FIG. 4 shows the installation of a device according to FIGS. 1-3 in the hood 24 of an electric arc furnace 23. The hood 24 has a bend all the way around, and the upper section 22 of the wall of the bend, facing away from the melt, directs the gases which flow downwards along the walls in the upper section of the hood 24 away from the spindle 1. The lower section 21 of the wall of the bend, facing the melt, also facilitates the directioning of the spindle 1 towards the melt.

In the hood depicted in FIG. 4, the bend 21, 22 in its entirety, or at least the lower section 21 of its wall, which faces the melt and to which the device according to the invention is fitted, can be a separate ring, tightly fitted to the hood, which is rotatable about the vertical axis of the furnace in order to move the device according to the invention along the circumference of the hood 24. In this case, only one device according to the invention is required for each hood 24, since the device can be moved to any necessary point along the circumference of the hood 24.

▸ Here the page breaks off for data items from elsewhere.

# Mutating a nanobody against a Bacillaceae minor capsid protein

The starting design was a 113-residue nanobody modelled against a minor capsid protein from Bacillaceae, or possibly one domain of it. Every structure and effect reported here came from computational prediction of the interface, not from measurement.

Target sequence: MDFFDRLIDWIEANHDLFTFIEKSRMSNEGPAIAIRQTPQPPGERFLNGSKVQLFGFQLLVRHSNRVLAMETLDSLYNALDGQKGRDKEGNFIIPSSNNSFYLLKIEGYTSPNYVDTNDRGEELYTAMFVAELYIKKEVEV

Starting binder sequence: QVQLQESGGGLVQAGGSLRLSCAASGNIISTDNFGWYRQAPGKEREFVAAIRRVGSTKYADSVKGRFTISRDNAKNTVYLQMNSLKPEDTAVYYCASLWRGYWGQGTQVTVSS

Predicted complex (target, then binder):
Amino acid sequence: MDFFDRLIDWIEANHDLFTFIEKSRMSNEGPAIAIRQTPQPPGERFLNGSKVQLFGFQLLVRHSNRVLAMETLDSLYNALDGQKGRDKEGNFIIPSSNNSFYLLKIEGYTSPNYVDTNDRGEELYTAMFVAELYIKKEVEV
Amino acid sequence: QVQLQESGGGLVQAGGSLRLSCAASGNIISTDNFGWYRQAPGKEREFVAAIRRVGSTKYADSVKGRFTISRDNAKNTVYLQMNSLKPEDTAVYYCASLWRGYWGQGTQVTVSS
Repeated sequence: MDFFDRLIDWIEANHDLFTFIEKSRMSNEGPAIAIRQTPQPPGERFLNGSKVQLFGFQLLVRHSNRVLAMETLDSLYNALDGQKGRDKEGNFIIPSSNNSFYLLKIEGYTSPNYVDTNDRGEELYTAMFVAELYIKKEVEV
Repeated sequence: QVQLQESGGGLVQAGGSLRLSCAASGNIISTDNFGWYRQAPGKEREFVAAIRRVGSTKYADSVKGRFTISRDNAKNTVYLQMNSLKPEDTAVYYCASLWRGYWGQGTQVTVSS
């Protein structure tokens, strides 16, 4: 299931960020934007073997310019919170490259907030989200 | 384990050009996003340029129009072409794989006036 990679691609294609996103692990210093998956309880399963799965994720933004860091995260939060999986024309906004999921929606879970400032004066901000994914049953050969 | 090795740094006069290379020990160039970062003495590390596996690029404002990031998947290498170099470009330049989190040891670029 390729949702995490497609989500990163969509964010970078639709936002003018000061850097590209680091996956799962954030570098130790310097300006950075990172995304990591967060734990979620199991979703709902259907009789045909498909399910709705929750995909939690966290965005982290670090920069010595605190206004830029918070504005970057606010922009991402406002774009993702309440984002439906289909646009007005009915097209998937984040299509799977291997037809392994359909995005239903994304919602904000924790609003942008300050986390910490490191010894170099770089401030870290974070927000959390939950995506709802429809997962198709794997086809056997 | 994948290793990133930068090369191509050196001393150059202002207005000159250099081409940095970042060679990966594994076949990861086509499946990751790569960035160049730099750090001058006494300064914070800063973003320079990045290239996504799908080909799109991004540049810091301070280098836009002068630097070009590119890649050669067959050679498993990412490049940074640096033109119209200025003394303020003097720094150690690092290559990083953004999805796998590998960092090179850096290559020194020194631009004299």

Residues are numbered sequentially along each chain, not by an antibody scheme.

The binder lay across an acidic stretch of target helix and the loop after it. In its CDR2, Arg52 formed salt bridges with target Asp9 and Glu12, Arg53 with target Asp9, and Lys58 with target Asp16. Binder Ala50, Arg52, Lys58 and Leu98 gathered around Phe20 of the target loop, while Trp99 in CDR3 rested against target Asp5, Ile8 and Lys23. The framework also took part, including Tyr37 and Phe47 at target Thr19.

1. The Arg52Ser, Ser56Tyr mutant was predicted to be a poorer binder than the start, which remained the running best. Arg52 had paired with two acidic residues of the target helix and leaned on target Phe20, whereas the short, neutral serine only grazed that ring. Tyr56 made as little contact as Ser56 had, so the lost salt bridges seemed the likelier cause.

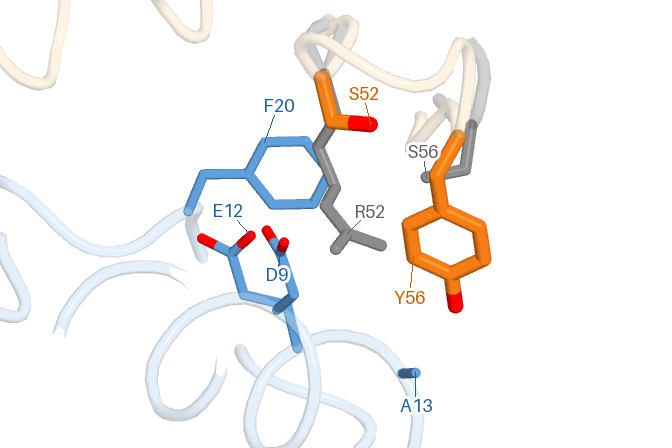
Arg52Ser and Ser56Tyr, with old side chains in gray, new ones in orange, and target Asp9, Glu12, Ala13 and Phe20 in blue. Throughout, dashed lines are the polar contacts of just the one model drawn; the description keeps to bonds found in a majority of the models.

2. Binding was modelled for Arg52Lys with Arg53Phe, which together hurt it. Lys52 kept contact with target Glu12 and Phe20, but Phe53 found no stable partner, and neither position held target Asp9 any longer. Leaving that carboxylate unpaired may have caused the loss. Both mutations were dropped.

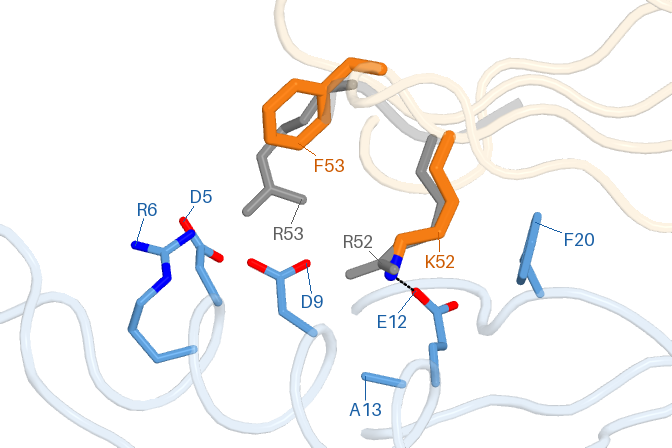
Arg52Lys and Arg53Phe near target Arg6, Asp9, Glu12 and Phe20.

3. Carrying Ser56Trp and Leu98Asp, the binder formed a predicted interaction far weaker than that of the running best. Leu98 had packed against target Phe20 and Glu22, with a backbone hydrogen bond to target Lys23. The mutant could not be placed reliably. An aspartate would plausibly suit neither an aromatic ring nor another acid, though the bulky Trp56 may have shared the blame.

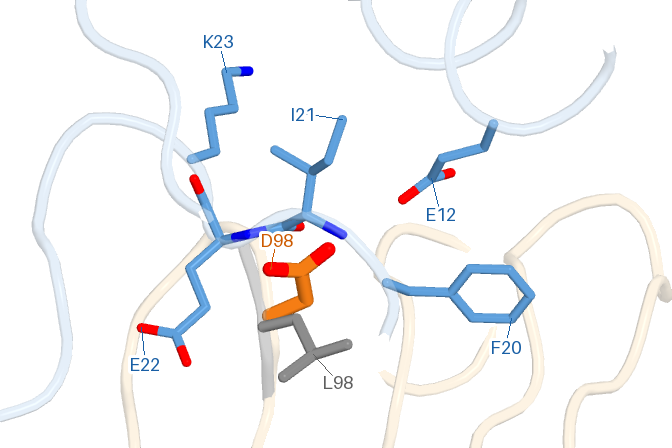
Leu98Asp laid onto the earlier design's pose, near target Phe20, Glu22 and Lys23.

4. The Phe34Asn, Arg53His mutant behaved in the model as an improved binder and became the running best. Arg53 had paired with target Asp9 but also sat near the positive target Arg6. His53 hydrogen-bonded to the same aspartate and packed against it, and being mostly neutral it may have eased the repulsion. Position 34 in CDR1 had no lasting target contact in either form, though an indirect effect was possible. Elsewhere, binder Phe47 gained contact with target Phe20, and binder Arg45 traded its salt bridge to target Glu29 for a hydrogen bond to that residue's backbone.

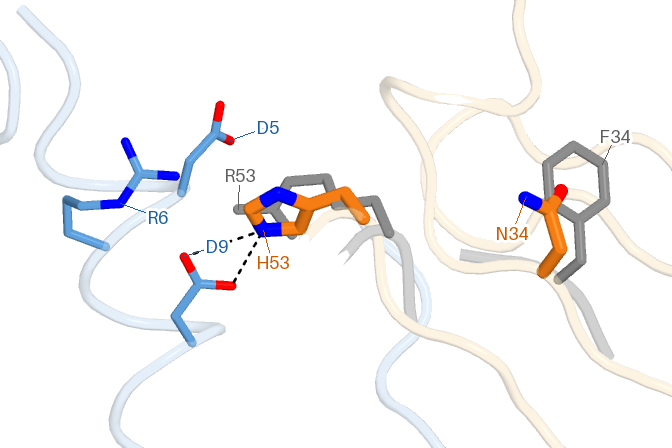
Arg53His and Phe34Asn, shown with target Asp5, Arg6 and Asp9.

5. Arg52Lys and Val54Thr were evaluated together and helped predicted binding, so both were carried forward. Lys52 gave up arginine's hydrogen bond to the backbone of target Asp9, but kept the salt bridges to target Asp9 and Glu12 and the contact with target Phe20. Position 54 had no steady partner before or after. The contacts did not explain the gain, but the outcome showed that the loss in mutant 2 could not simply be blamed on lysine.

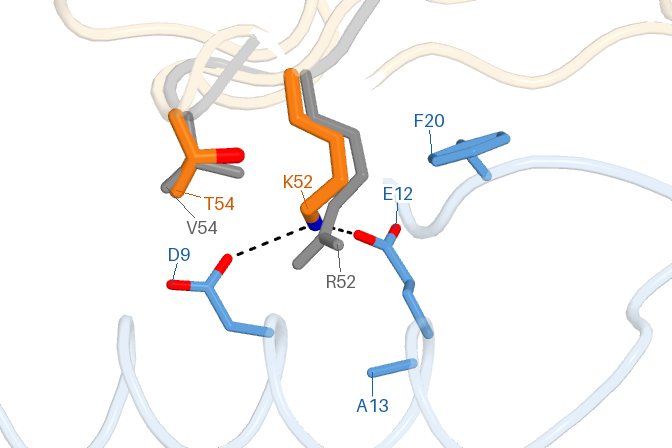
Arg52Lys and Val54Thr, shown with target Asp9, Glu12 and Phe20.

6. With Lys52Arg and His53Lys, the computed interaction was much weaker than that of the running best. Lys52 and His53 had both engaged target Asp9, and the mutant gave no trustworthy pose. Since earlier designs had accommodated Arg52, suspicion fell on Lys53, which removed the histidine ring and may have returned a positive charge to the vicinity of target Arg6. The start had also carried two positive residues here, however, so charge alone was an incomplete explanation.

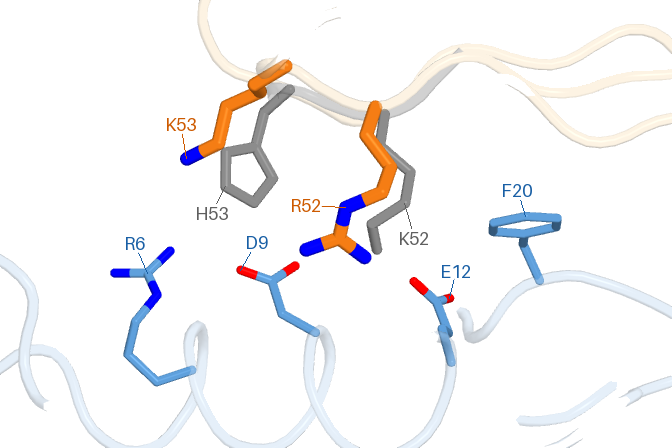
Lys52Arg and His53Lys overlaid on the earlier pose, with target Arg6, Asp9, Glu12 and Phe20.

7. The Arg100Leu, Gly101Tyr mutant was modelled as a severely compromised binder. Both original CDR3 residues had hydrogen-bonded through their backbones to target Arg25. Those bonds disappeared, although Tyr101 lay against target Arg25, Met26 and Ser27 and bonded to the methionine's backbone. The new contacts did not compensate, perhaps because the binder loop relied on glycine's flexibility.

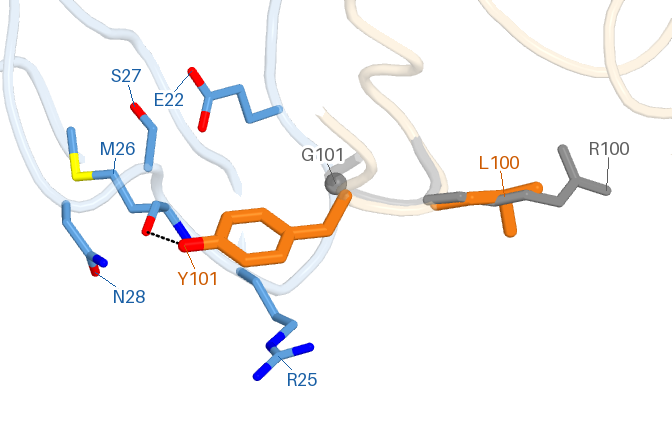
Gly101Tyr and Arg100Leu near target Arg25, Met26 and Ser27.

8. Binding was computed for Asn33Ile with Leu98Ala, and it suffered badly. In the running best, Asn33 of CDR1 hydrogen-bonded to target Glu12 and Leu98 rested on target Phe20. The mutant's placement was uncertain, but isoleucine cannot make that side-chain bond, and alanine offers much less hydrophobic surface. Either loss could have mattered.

FIG. 5 is a view similar to FIG. 2 in which a conventional means for rotating the spindle, such as, the hydraulic motor 30, is provided.

Claims

1. A device for moving solid material fed onto the surface of a melt and/or for breaking a crust formed in or on the surface of the melt in a furnace comprising a casing supporting a spindle and defining a cooling chamber surrounding said spindle, means for rotatably supporting said casing relative to the furnace, means for rotating said spindle and for tilting said casing relative to said furnace, and means for reciprocating said spindle relative to said casing to stir or break up the material fed into the melt and cool the spindle when it is not in use.

2. A device according to claim 1 in which the means for rotating said spindle and tilting said casing relative to said furnace comprises a plurality of cylinders installed between said furnace and said casing, which cylinders are disposed transverse to said casing.

3. A device according to claims 1 or 2 in which the means for moving the spindle comprises a pair of drive cylinders located on opposite sides of the casing and secured to the end of the spindle projecting from the end of the casing distal from the furnace.

4. A device according to claim 1 in which the means for rotatably supporting the casing comprises a ball joint which allows the casing and spindle to be tilted freely in any direction.

5. A device according to claim 4 including a radiation shield disposed between the ball joint and the interior of said furnace.

6. A device according to claim 2 in which the portion of the furnace to which the casing is connected comprises a ring that it tightly fitted, but rotatably mounted relative to said furnace, whereby the casing can rotated about the vertical axis of the furnace in order to move the casing relative to the furnace to permit the casing to be moved to various positions relative to the furnace.